Учитель поднял глаза, посмотрел на живот сына, который хирург как раз вскрывал, и тут же отвернулся.
– Может, не стоит, сагиб?
– По-моему, я имею полное право знать, – ответил хирург. – Вы так не думаете?
– Да, конечно. Я не это имел в виду. Просто… есть вещи, которых лучше не знать.
– Это еще почему?
– Загробная жизнь ведома только мертвым. Живым о ней знать не положено.
– Охотно верю, но сегодня происходит многое из того, чему быть не положено. К тому же, если мне предстоит вас лечить, хотелось бы понимать, с чем я имею дело.
Учитель посмотрел на лицо сына, перевел взгляд на пол.
– Едва мы умерли, как боль тотчас же прекратилась. Очень долго мы не могли пошевелиться, даже не знаю, сколько времени прошло. Не было ни света, ни звука, ничего. Потом постепенно мы снова начали слышать и видеть. К нам вернулись чувства, но не боль… слава богу, боли не было. Мы были на… на равнине. Без конца и краю. Куда ни глянь, все тянется она, во все стороны. Это и был загробный мир, доктор-сагиб, куда все попадают после смерти.
С нами вместе были мертвецы со всего света. Они говорили на множестве языков, но мы их, как ни странно, понимали, а они нас. Многие скончались от старости, кто-то от болезней и эпидемий. Кто-то, как мы, был убит безвременно, несправедливо. Все когда-то умрут, но не так же. Нет ничего хуже, чем человеку убивать человека.
Мы встретили многих людей, и у каждого была своя история. Попадались очень интересные – из времен и стран, о которых я слыхом не слыхал. Я искал королей, исторических деятелей, но, само собой, большинство мертвецов оказалось из простых, вот как мы.
Учитель рассказывал, хирург же тем временем глубже надрезал живот мальчика, рассек тонкий слой подкожного жира. В брюшной полости блестели многочисленные сгустки крови. Если кровотечение было вызвано травмой крупного кровеносного сосуда, пиши пропало: исправить это в условиях лечебницы не получится. Однако разрез чересчур мал: чтобы лучше осмотреть внутренности и понять, в чем дело, придется его расширить.
– Так, значит, на вас напали сегодня вечером, после заката? А потом вы оказались на равнине? Сколько же времени вы там провели?
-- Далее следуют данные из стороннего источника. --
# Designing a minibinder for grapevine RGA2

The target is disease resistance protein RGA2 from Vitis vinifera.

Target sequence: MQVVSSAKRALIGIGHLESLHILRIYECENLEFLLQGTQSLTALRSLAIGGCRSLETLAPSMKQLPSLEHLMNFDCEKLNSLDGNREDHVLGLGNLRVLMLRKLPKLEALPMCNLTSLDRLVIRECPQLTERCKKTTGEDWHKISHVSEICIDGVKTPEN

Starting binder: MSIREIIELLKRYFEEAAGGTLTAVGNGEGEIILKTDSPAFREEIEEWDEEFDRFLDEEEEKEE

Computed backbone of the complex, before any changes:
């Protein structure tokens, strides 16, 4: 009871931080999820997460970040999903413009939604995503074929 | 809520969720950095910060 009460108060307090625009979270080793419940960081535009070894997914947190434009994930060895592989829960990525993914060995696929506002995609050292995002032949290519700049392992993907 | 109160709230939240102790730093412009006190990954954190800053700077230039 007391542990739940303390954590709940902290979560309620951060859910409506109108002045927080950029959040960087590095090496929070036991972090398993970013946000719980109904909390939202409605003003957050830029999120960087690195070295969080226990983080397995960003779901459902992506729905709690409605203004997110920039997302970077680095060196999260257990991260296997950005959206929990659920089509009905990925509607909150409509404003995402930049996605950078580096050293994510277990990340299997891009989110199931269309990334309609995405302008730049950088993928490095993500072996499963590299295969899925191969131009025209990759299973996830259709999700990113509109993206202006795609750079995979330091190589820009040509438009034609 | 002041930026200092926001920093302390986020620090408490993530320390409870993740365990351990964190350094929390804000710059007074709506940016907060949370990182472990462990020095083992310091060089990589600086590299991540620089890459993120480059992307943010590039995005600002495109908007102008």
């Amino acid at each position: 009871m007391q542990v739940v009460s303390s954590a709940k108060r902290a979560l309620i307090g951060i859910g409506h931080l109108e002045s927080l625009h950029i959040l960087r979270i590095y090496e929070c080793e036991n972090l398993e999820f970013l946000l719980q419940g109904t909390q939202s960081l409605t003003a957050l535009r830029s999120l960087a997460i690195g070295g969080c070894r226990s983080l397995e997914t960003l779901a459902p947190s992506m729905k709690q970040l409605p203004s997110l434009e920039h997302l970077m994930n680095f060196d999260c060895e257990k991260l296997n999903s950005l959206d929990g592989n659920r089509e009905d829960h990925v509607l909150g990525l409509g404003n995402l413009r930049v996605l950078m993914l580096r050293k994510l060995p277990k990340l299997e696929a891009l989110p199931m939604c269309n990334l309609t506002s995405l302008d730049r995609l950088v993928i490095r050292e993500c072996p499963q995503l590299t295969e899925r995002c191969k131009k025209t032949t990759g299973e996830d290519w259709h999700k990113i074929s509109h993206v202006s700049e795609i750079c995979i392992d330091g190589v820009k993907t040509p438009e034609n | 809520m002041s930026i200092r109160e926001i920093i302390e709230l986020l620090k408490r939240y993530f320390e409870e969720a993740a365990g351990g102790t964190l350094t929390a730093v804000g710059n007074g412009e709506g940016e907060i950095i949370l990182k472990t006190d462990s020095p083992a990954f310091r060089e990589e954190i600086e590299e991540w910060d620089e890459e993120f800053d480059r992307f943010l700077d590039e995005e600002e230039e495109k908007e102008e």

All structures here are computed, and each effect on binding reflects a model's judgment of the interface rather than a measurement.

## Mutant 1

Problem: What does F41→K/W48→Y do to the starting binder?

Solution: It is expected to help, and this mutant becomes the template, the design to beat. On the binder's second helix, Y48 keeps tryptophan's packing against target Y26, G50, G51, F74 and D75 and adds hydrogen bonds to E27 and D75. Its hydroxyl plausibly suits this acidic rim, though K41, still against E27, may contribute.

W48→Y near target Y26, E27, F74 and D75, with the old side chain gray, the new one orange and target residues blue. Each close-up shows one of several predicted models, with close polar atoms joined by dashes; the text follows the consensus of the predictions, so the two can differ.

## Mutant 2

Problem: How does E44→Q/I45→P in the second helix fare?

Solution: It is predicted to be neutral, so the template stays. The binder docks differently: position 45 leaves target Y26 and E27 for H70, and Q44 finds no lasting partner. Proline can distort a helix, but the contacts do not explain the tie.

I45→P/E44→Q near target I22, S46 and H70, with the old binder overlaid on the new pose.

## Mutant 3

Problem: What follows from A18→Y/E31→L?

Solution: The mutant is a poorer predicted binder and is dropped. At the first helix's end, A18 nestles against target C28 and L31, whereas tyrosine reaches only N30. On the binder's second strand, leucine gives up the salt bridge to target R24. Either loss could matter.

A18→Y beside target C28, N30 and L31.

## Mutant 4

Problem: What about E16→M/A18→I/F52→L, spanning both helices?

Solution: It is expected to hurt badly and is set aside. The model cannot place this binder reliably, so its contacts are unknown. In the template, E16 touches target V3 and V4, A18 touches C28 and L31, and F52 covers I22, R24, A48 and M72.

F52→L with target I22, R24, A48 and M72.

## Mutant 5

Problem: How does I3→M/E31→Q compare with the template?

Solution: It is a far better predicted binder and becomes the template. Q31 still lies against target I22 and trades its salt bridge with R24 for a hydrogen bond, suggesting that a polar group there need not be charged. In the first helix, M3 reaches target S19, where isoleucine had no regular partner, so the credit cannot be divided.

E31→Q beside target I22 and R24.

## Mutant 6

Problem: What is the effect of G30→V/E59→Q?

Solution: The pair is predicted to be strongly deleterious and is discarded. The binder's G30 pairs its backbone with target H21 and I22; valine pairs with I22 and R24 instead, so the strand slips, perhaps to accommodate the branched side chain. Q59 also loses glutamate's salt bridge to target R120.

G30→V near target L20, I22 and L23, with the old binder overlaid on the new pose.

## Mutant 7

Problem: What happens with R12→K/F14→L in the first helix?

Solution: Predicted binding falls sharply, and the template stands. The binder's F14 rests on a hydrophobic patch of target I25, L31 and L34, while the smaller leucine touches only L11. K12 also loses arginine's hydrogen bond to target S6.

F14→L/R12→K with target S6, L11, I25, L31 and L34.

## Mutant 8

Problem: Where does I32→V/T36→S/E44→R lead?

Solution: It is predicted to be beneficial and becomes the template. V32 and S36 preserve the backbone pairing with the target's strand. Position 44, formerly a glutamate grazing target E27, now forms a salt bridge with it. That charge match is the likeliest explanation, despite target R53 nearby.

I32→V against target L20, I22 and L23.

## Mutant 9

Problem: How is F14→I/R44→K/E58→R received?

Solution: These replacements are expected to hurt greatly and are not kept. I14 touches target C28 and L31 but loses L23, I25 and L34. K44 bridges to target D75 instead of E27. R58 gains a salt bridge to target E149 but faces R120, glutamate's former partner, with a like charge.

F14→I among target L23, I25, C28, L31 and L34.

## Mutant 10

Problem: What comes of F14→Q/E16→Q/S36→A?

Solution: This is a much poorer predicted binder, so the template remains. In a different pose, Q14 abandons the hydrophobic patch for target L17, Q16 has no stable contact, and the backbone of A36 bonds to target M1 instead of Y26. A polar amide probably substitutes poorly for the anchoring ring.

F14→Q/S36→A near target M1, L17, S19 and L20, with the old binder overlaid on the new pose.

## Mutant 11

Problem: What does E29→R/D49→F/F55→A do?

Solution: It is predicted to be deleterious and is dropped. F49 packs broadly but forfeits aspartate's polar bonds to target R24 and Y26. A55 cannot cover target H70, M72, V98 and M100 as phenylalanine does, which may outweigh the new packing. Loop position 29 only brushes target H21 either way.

– В загробном мире время определить невозможно, сагиб. Нет ни солнца, которое всходит и заходит, ни дней, ни недель. Там не темно, вовсе нет: тамошний свет… сияет и всё не становится ни ярче, ни слабее. И спать там тоже нет нужды. Когда мы только-только там оказались, были очень напуганы и цеплялись за то единственное, что было для нас естественно, как дыхание. Мы пытались заснуть, мы себя заставляли. Закрывали глаза, ложились на землю, воображали, будто сейчас ночь, – и даже представляли, что видим сны: вдруг да помогло бы. Живые сначала засыпают, а потом им что-то снится, вот я и подумал: наверное, у мертвых наоборот, но увы. Забыться сном не получилось. Мертвым отдых не нужен – с тех пор мы бодрствуем.
Трудно описать, как там течет время. Здесь, на земле, нам о нем постоянно что-то напоминает – тиканье часов, наступление лета, приход сезона дождей, даже всякие мелочи вроде еды на плите. Снимешь пищу с огня слишком рано, и она останется сырой, слишком поздно – пригорит: чем не мера времени? И даже если запереться в комнате, выключить свет и сидеть в полнейшей тишине, услышишь, как бьется твое сердце. Там же ничего такого нет. Кто-то из обитателей загробного мира говорил мне, что живые так чувствуют время – или, скорее, безвременье – разве что в утробе матери, но кто же об этом помнит?